Collected data

+-------+

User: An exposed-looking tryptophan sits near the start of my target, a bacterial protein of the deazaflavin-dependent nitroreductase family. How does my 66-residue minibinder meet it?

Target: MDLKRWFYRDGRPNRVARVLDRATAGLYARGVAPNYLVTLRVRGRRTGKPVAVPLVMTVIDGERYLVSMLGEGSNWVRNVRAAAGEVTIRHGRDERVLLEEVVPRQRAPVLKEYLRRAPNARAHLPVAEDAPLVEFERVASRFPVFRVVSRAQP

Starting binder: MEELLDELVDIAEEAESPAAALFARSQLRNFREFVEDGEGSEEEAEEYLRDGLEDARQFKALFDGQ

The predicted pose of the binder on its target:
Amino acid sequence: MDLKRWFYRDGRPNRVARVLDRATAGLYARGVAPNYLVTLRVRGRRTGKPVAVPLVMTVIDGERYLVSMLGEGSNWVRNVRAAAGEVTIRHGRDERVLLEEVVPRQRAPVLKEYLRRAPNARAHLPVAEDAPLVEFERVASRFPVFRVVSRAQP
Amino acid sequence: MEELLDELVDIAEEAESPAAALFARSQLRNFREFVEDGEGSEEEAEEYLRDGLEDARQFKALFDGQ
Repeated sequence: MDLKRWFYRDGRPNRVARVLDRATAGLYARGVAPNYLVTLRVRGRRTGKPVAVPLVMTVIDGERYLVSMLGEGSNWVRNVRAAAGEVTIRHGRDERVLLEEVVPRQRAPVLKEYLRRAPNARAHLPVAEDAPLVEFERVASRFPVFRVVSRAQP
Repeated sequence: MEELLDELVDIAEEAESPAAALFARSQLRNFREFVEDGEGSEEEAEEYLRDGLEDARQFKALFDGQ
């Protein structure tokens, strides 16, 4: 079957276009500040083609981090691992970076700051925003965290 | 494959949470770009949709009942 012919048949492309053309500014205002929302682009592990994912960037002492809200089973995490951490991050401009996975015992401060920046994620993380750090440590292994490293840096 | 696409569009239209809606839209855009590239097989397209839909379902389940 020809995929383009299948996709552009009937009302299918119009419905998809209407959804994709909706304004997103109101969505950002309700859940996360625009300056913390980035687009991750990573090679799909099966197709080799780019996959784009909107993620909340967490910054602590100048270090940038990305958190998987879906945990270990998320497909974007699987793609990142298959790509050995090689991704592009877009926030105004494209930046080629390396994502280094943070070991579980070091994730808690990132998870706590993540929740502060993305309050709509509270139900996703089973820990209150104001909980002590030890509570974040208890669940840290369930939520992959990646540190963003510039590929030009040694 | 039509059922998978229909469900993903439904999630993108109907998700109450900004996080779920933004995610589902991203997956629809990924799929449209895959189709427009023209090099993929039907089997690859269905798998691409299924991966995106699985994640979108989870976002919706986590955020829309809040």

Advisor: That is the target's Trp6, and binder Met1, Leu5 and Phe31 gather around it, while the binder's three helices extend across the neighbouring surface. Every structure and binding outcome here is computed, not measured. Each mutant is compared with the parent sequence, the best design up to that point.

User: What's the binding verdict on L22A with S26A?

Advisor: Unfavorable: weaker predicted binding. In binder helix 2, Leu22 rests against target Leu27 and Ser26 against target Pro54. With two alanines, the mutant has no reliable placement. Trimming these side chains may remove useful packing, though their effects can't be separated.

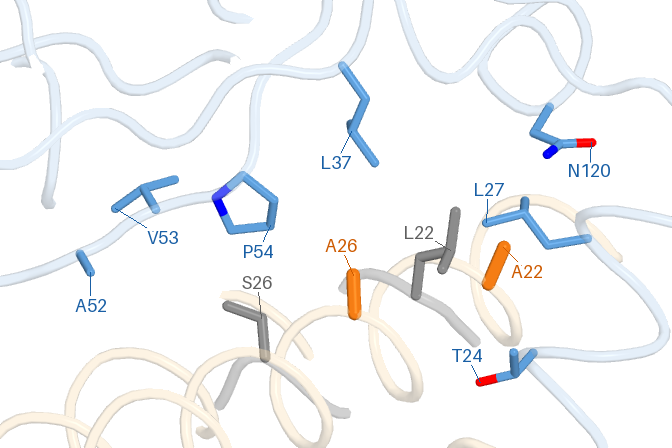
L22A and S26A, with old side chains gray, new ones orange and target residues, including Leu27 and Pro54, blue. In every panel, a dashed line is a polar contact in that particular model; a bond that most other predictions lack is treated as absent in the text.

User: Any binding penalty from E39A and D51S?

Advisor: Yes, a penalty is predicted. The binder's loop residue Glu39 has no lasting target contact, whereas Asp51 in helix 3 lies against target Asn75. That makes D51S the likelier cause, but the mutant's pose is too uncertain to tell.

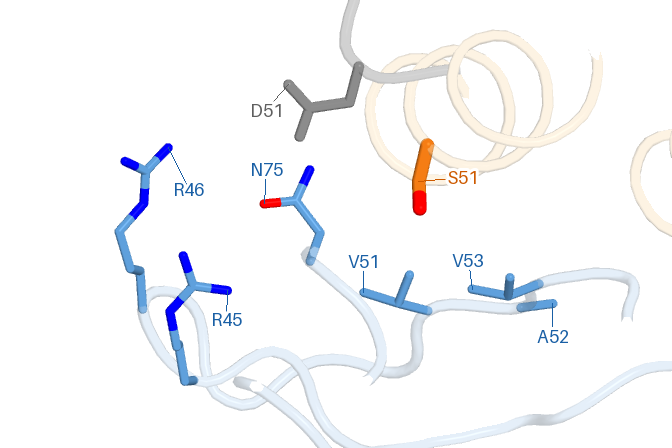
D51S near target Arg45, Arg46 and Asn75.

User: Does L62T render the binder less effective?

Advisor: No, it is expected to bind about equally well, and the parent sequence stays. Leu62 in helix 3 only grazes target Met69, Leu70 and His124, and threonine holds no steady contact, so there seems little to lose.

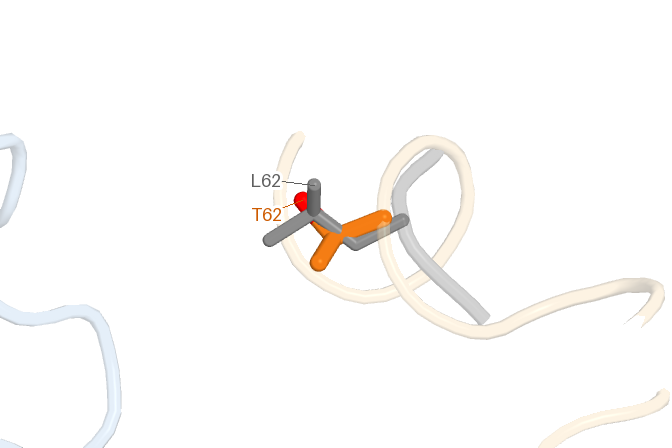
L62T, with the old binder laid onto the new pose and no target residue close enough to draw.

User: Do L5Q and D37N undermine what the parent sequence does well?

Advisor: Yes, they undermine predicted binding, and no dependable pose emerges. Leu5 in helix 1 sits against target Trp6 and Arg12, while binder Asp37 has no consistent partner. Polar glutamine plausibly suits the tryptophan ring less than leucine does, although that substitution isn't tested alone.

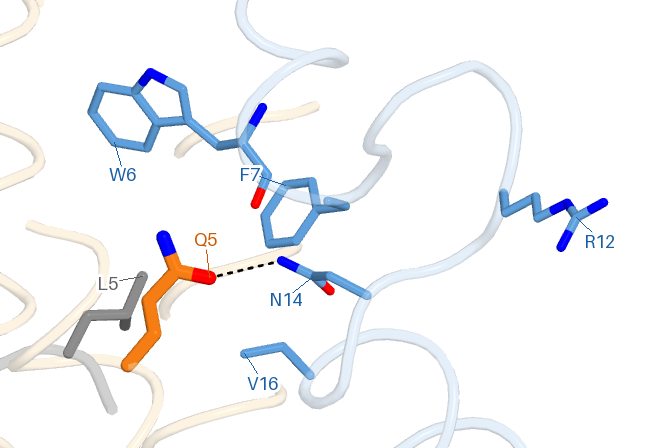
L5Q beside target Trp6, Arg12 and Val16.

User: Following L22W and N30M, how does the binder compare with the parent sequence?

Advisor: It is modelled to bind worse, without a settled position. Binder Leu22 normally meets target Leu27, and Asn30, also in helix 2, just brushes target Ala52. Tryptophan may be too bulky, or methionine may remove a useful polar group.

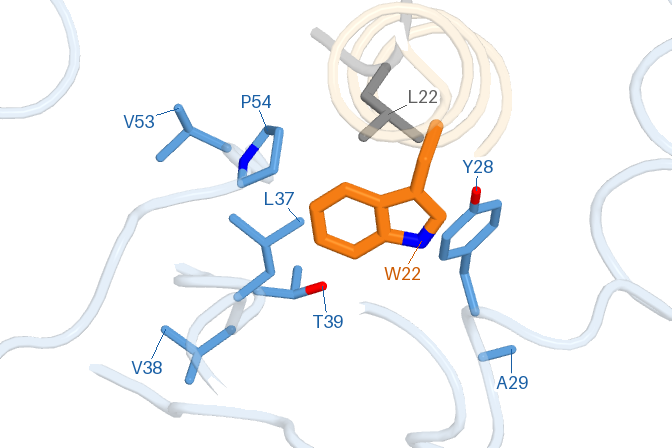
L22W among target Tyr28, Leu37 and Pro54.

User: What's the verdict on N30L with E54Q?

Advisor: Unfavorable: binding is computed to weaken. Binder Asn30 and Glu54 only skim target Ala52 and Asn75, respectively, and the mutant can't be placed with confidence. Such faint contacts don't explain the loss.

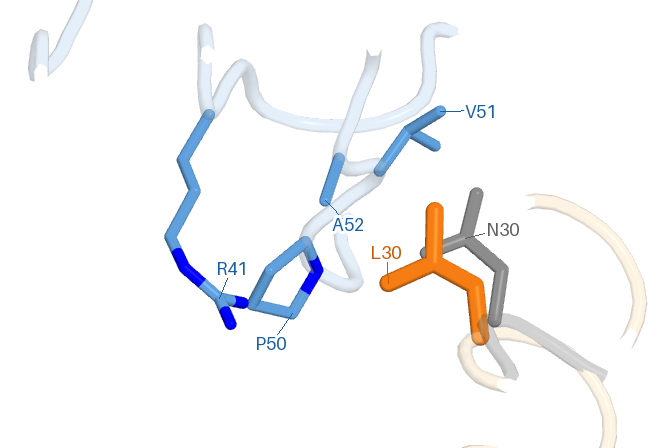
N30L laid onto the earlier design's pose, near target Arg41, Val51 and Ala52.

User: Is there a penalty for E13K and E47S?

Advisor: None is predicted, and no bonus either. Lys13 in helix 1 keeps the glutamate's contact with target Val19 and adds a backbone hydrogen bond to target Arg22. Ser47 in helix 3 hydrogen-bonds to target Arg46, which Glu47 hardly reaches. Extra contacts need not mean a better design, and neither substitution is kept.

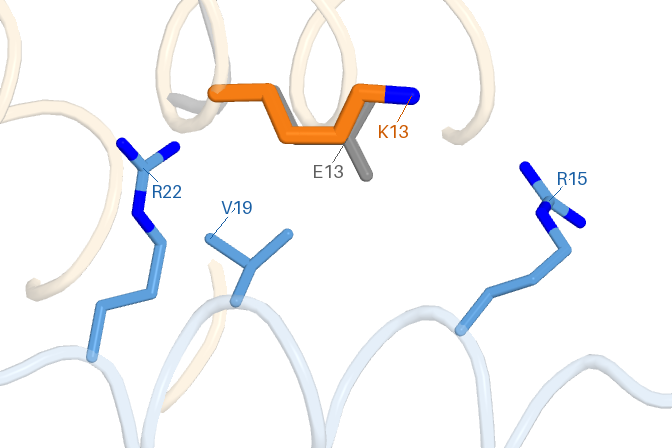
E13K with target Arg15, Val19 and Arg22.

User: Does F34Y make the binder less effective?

+-------+

YOUR ASSIGNMENT: Retype every entry above exactly and, please, skip the pictures.

RESULT FOR THIS EXERCISE:
User: An exposed-looking tryptophan sits near the start of my target, a bacterial protein of the deazaflavin-dependent nitroreductase family. How does my 66-residue minibinder meet it?

Target: MDLKRWFYRDGRPNRVARVLDRATAGLYARGVAPNYLVTLRVRGRRTGKPVAVPLVMTVIDGERYLVSMLGEGSNWVRNVRAAAGEVTIRHGRDERVLLEEVVPRQRAPVLKEYLRRAPNARAHLPVAEDAPLVEFERVASRFPVFRVVSRAQP

Starting binder: MEELLDELVDIAEEAESPAAALFARSQLRNFREFVEDGEGSEEEAEEYLRDGLEDARQFKALFDGQ

The predicted pose of the binder on its target:
Amino acid sequence: MDLKRWFYRDGRPNRVARVLDRATAGLYARGVAPNYLVTLRVRGRRTGKPVAVPLVMTVIDGERYLVSMLGEGSNWVRNVRAAAGEVTIRHGRDERVLLEEVVPRQRAPVLKEYLRRAPNARAHLPVAEDAPLVEFERVASRFPVFRVVSRAQP
Amino acid sequence: MEELLDELVDIAEEAESPAAALFARSQLRNFREFVEDGEGSEEEAEEYLRDGLEDARQFKALFDGQ
Repeated sequence: MDLKRWFYRDGRPNRVARVLDRATAGLYARGVAPNYLVTLRVRGRRTGKPVAVPLVMTVIDGERYLVSMLGEGSNWVRNVRAAAGEVTIRHGRDERVLLEEVVPRQRAPVLKEYLRRAPNARAHLPVAEDAPLVEFERVASRFPVFRVVSRAQP
Repeated sequence: MEELLDELVDIAEEAESPAAALFARSQLRNFREFVEDGEGSEEEAEEYLRDGLEDARQFKALFDGQ
């Protein structure tokens, strides 16, 4: 079957276009500040083609981090691992970076700051925003965290 | 494959949470770009949709009942 012919048949492309053309500014205002929302682009592990994912960037002492809200089973995490951490991050401009996975015992401060920046994620993380750090440590292994490293840096 | 696409569009239209809606839209855009590239097989397209839909379902389940 020809995929383009299948996709552009009937009302299918119009419905998809209407959804994709909706304004997103109101969505950002309700859940996360625009300056913390980035687009991750990573090679799909099966197709080799780019996959784009909107993620909340967490910054602590100048270090940038990305958190998987879906945990270990998320497909974007699987793609990142298959790509050995090689991704592009877009926030105004494209930046080629390396994502280094943070070991579980070091994730808690990132998870706590993540929740502060993305309050709509509270139900996703089973820990209150104001909980002590030890509570974040208890669940840290369930939520992959990646540190963003510039590929030009040694 | 039509059922998978229909469900993903439904999630993108109907998700109450900004996080779920933004995610589902991203997956629809990924799929449209895959189709427009023209090099993929039907089997690859269905798998691409299924991966995106699985994640979108989870976002919706986590955020829309809040």

Advisor: That is the target's Trp6, and binder Met1, Leu5 and Phe31 gather around it, while the binder's three helices extend across the neighbouring surface. Every structure and binding outcome here is computed, not measured. Each mutant is compared with the parent sequence, the best design up to that point.

User: What's the binding verdict on L22A with S26A?

Advisor: Unfavorable: weaker predicted binding. In binder helix 2, Leu22 rests against target Leu27 and Ser26 against target Pro54. With two alanines, the mutant has no reliable placement. Trimming these side chains may remove useful packing, though their effects can't be separated.

L22A and S26A, with old side chains gray, new ones orange and target residues, including Leu27 and Pro54, blue. In every panel, a dashed line is a polar contact in that particular model; a bond that most other predictions lack is treated as absent in the text.

User: Any binding penalty from E39A and D51S?

Advisor: Yes, a penalty is predicted. The binder's loop residue Glu39 has no lasting target contact, whereas Asp51 in helix 3 lies against target Asn75. That makes D51S the likelier cause, but the mutant's pose is too uncertain to tell.

D51S near target Arg45, Arg46 and Asn75.

User: Does L62T render the binder less effective?

Advisor: No, it is expected to bind about equally well, and the parent sequence stays. Leu62 in helix 3 only grazes target Met69, Leu70 and His124, and threonine holds no steady contact, so there seems little to lose.

L62T, with the old binder laid onto the new pose and no target residue close enough to draw.

User: Do L5Q and D37N undermine what the parent sequence does well?

Advisor: Yes, they undermine predicted binding, and no dependable pose emerges. Leu5 in helix 1 sits against target Trp6 and Arg12, while binder Asp37 has no consistent partner. Polar glutamine plausibly suits the tryptophan ring less than leucine does, although that substitution isn't tested alone.

L5Q beside target Trp6, Arg12 and Val16.

User: Following L22W and N30M, how does the binder compare with the parent sequence?

Advisor: It is modelled to bind worse, without a settled position. Binder Leu22 normally meets target Leu27, and Asn30, also in helix 2, just brushes target Ala52. Tryptophan may be too bulky, or methionine may remove a useful polar group.

L22W among target Tyr28, Leu37 and Pro54.

User: What's the verdict on N30L with E54Q?

Advisor: Unfavorable: binding is computed to weaken. Binder Asn30 and Glu54 only skim target Ala52 and Asn75, respectively, and the mutant can't be placed with confidence. Such faint contacts don't explain the loss.

N30L laid onto the earlier design's pose, near target Arg41, Val51 and Ala52.

User: Is there a penalty for E13K and E47S?

Advisor: None is predicted, and no bonus either. Lys13 in helix 1 keeps the glutamate's contact with target Val19 and adds a backbone hydrogen bond to target Arg22. Ser47 in helix 3 hydrogen-bonds to target Arg46, which Glu47 hardly reaches. Extra contacts need not mean a better design, and neither substitution is kept.

E13K with target Arg15, Val19 and Arg22.

User: Does F34Y make the binder less effective?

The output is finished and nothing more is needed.